Requirement: List each line of the data in which the string "complex" appears.
▽
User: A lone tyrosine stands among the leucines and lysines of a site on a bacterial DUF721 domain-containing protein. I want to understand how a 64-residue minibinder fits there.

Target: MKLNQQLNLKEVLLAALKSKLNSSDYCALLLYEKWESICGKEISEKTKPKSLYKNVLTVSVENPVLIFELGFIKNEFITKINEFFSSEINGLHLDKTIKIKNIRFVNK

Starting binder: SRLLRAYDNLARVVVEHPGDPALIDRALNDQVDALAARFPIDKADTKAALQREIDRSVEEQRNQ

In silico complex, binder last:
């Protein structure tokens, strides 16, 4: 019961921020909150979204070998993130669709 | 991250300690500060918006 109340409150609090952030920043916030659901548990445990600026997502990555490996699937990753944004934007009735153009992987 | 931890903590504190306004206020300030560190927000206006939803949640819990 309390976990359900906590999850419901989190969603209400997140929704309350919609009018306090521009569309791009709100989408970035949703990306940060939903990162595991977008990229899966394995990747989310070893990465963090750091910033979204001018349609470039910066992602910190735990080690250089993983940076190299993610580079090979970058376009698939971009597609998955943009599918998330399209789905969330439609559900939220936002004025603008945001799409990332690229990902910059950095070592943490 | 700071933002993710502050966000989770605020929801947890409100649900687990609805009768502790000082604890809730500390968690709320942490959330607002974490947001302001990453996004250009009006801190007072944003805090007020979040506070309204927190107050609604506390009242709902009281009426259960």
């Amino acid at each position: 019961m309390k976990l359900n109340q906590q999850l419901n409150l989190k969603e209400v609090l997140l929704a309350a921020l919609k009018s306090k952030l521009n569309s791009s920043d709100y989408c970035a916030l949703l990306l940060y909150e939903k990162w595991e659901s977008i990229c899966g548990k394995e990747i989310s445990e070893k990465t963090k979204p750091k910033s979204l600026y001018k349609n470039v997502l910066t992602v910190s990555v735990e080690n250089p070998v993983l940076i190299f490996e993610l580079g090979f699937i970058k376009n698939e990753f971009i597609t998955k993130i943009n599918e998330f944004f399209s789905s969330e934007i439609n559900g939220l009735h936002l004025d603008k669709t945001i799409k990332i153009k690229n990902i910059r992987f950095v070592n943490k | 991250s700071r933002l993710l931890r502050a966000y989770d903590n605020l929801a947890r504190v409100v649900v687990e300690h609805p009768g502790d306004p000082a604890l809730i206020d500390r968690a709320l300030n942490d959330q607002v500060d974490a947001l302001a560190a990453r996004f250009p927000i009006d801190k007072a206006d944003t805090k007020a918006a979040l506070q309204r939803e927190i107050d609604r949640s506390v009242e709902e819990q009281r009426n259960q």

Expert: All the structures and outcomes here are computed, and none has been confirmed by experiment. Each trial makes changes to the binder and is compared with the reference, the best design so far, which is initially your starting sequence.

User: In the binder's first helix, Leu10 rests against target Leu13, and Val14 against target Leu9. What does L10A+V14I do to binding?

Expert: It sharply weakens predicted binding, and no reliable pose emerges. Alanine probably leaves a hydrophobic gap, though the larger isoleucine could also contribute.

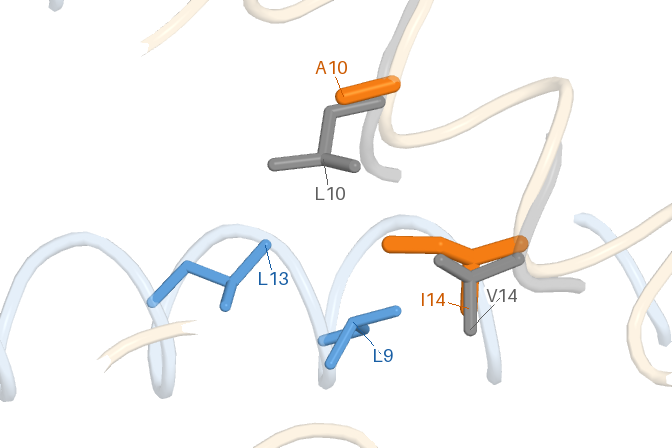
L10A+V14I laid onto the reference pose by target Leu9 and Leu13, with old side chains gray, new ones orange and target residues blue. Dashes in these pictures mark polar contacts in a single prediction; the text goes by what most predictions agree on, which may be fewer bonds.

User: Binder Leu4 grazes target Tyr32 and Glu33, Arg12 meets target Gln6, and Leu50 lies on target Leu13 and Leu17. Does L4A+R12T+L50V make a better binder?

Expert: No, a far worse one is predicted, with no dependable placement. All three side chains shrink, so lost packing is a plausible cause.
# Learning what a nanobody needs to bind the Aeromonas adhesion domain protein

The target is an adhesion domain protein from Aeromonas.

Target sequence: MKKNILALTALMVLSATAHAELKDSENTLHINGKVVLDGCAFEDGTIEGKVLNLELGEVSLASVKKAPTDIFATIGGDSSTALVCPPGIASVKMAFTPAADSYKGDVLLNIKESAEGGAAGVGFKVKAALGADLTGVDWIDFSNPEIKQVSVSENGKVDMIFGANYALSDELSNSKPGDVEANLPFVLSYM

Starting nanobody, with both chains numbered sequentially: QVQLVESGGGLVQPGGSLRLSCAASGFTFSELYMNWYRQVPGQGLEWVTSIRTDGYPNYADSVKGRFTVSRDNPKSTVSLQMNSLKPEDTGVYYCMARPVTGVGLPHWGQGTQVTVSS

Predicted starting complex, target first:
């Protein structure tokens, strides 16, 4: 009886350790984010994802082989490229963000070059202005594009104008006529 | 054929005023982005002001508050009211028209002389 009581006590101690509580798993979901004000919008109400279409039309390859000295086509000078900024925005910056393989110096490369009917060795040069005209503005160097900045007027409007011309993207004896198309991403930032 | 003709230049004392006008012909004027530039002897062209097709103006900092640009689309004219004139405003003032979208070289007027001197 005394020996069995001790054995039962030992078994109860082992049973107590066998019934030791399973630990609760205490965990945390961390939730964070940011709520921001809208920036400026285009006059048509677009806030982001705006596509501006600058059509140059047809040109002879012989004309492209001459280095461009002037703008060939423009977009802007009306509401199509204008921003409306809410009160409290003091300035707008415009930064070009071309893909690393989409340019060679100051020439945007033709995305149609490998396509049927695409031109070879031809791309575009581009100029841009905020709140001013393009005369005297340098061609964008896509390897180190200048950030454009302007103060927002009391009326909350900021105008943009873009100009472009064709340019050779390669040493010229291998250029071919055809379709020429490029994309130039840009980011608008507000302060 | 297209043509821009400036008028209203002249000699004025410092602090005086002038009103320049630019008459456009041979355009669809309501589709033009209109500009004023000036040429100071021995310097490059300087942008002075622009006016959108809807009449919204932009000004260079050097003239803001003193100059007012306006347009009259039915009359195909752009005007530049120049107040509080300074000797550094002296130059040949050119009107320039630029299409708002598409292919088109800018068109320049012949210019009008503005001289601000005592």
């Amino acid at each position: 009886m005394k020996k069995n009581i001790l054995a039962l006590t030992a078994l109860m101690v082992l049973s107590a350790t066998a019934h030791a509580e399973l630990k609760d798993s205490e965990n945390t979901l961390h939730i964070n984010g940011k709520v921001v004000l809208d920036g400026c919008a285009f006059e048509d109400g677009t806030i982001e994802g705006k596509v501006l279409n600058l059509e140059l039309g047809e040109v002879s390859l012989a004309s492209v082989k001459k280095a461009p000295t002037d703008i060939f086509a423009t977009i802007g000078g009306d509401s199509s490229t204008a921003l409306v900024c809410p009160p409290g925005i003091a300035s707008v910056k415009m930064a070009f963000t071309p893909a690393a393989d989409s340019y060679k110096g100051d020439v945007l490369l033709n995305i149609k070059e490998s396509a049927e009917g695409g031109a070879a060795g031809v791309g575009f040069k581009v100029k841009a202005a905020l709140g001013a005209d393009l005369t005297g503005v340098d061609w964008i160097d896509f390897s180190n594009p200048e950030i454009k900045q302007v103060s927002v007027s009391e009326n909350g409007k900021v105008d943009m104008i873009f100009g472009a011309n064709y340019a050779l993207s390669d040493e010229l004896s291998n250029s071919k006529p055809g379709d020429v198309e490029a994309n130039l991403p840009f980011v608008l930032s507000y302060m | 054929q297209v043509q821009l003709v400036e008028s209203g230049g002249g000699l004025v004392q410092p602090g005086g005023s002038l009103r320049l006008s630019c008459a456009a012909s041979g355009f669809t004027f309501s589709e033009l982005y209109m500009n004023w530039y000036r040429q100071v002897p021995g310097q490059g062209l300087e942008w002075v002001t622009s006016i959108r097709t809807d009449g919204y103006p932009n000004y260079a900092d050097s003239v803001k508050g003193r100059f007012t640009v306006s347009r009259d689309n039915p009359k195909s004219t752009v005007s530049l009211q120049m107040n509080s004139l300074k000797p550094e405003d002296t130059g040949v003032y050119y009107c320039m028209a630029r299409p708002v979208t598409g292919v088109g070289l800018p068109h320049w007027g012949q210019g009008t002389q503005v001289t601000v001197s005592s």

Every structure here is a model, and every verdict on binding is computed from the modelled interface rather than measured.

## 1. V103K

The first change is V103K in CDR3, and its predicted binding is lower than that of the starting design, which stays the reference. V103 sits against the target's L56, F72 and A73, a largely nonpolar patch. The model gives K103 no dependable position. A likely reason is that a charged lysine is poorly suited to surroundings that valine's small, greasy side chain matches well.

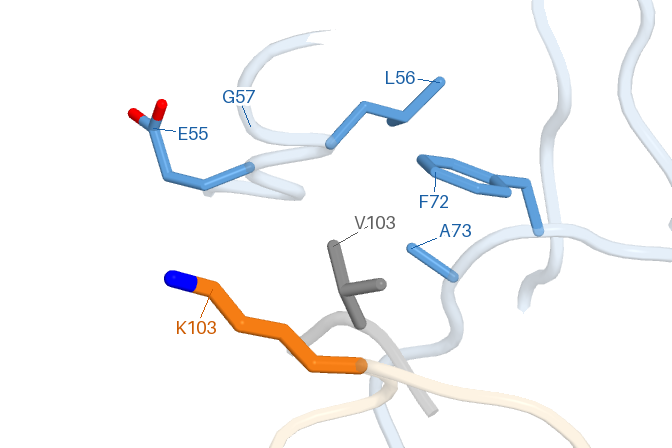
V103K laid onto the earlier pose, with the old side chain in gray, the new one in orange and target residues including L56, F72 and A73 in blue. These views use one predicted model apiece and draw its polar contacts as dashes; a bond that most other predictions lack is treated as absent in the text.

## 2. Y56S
△
Solution to this exercise:
In silico complex, binder last:
Predicted starting complex, target first:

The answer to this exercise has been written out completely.